== Work required ==
In total, how many lines of the data contain the word "substitutions"? Only that number is wanted.
Data shown: Begin
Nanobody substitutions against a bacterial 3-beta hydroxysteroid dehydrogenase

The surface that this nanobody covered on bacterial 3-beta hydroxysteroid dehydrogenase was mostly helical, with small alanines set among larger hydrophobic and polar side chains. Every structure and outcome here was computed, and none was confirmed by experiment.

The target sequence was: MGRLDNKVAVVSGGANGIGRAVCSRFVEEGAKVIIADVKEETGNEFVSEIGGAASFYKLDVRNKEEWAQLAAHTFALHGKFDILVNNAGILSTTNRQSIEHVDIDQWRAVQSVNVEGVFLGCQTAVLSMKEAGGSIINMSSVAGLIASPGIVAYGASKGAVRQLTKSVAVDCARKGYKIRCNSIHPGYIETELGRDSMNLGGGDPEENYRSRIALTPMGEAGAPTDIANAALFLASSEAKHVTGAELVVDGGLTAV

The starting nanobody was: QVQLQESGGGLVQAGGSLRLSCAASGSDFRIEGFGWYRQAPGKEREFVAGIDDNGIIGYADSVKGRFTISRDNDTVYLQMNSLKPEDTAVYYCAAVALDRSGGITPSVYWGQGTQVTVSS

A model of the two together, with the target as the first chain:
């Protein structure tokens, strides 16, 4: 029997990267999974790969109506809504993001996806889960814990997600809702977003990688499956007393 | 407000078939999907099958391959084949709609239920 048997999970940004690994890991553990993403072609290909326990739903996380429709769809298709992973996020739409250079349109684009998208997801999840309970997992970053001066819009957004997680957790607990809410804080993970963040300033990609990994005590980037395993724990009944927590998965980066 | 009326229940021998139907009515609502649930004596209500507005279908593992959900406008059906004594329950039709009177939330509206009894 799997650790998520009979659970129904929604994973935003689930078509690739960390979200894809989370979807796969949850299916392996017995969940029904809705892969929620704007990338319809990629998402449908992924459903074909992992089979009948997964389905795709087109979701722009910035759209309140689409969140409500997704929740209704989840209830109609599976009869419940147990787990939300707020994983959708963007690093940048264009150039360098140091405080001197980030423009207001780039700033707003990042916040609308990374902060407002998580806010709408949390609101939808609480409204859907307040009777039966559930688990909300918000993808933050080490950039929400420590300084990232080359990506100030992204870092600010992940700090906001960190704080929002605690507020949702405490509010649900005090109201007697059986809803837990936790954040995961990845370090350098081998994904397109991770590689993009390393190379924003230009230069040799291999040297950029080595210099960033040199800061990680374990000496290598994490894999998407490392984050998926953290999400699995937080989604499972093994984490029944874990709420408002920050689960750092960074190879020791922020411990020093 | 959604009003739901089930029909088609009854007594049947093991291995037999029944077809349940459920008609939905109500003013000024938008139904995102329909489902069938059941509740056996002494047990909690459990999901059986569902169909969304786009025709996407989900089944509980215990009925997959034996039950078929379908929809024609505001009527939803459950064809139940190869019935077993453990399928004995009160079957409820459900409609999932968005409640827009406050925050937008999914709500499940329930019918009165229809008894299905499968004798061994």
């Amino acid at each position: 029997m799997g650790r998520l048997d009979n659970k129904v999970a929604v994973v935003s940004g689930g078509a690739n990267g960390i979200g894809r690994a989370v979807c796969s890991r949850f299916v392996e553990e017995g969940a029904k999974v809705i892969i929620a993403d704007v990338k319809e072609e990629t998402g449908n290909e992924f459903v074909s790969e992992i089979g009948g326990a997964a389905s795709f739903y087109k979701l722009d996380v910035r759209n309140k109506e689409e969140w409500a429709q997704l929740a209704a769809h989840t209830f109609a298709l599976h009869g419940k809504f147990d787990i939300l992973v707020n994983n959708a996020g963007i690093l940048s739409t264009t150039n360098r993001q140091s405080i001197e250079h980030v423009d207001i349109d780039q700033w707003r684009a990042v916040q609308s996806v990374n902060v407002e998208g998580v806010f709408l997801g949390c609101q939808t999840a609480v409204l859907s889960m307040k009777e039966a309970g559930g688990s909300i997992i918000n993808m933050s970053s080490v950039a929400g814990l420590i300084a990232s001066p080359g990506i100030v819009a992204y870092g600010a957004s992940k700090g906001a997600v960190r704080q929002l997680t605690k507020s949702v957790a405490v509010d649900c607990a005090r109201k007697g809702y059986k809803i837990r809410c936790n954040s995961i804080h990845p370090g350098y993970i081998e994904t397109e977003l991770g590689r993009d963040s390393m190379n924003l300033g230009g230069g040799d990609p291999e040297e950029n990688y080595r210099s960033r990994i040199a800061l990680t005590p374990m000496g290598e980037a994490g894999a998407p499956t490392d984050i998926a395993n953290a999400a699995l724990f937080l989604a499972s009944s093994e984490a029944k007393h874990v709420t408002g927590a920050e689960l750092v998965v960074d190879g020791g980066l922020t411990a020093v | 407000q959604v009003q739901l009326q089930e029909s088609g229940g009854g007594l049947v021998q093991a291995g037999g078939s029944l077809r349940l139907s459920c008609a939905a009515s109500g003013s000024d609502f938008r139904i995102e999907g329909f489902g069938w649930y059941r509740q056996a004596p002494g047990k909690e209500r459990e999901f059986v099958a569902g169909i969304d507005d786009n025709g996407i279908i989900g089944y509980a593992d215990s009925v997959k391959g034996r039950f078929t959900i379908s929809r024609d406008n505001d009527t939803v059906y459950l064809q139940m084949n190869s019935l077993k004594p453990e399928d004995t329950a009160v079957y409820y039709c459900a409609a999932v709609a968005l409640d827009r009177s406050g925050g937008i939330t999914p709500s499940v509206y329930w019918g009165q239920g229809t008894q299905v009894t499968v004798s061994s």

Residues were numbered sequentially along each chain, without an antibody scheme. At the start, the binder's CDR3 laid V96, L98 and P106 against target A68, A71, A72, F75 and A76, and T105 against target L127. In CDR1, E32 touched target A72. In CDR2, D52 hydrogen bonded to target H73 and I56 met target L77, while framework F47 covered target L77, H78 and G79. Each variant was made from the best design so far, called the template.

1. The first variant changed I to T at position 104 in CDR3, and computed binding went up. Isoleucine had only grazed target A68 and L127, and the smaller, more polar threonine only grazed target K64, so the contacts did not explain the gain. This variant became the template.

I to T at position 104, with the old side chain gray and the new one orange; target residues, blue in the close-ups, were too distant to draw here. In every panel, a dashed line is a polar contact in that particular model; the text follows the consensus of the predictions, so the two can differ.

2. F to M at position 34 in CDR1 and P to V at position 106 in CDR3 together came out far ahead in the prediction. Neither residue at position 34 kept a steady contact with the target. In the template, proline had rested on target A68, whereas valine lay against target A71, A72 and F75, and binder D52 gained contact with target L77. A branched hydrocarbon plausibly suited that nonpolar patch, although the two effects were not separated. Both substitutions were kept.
Data shown: End
== Written response ==
2